[[ Data provided open ]]

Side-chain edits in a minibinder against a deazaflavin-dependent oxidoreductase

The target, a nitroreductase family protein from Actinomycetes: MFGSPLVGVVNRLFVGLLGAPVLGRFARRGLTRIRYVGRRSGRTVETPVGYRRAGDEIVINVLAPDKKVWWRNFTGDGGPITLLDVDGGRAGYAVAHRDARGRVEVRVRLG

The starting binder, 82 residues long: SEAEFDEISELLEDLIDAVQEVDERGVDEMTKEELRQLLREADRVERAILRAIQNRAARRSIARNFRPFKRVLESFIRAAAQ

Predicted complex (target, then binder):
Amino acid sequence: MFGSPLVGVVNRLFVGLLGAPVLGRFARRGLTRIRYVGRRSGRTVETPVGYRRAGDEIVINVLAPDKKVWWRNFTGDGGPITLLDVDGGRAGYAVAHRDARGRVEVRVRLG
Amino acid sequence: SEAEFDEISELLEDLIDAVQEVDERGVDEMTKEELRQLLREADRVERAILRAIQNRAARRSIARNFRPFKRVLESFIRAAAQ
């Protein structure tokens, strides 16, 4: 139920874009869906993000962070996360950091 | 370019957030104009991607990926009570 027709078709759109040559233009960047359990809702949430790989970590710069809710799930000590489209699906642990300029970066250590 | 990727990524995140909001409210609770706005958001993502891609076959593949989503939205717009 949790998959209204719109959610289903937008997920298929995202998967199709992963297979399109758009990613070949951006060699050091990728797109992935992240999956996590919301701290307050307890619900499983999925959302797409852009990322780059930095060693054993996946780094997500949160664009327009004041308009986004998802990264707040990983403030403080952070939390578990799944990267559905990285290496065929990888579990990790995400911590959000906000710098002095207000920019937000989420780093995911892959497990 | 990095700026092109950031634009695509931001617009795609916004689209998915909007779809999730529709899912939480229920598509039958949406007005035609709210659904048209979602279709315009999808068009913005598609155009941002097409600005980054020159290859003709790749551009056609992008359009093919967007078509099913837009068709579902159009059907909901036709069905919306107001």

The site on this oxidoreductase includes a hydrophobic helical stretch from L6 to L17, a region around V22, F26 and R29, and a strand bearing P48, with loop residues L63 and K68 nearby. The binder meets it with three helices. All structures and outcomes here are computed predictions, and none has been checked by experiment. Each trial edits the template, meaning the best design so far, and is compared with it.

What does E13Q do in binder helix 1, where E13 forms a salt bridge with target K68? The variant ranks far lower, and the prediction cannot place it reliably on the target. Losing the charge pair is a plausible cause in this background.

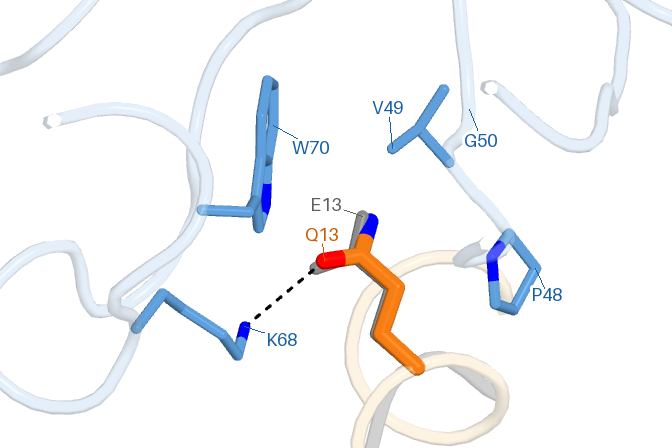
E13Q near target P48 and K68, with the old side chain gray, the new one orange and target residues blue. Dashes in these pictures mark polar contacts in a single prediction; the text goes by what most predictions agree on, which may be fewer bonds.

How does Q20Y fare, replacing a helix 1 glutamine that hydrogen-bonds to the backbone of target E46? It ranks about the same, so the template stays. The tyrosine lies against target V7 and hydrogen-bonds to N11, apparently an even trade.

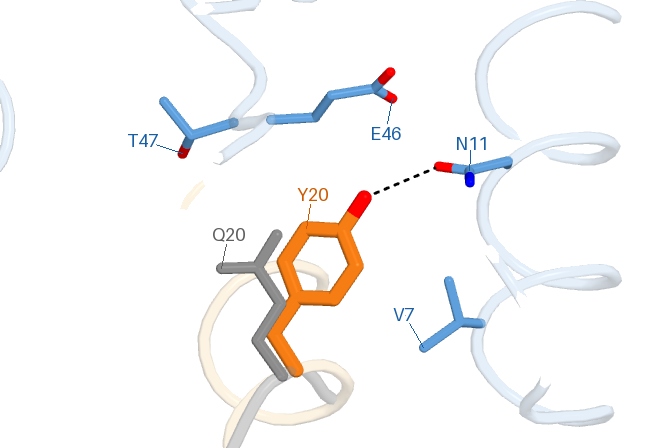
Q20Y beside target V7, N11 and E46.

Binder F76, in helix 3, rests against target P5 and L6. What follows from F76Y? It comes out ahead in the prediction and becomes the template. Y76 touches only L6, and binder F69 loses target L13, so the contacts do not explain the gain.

[[ Data provided closed ]]

Exercise objective: Scan the material above. Copy each line where "sequence" occurs.

Expected output:
Amino acid sequence: MFGSPLVGVVNRLFVGLLGAPVLGRFARRGLTRIRYVGRRSGRTVETPVGYRRAGDEIVINVLAPDKKVWWRNFTGDGGPITLLDVDGGRAGYAVAHRDARGRVEVRVRLG
Amino acid sequence: SEAEFDEISELLEDLIDAVQEVDERGVDEMTKEELRQLLREADRVERAILRAIQNRAARRSIARNFRPFKRVLESFIRAAAQ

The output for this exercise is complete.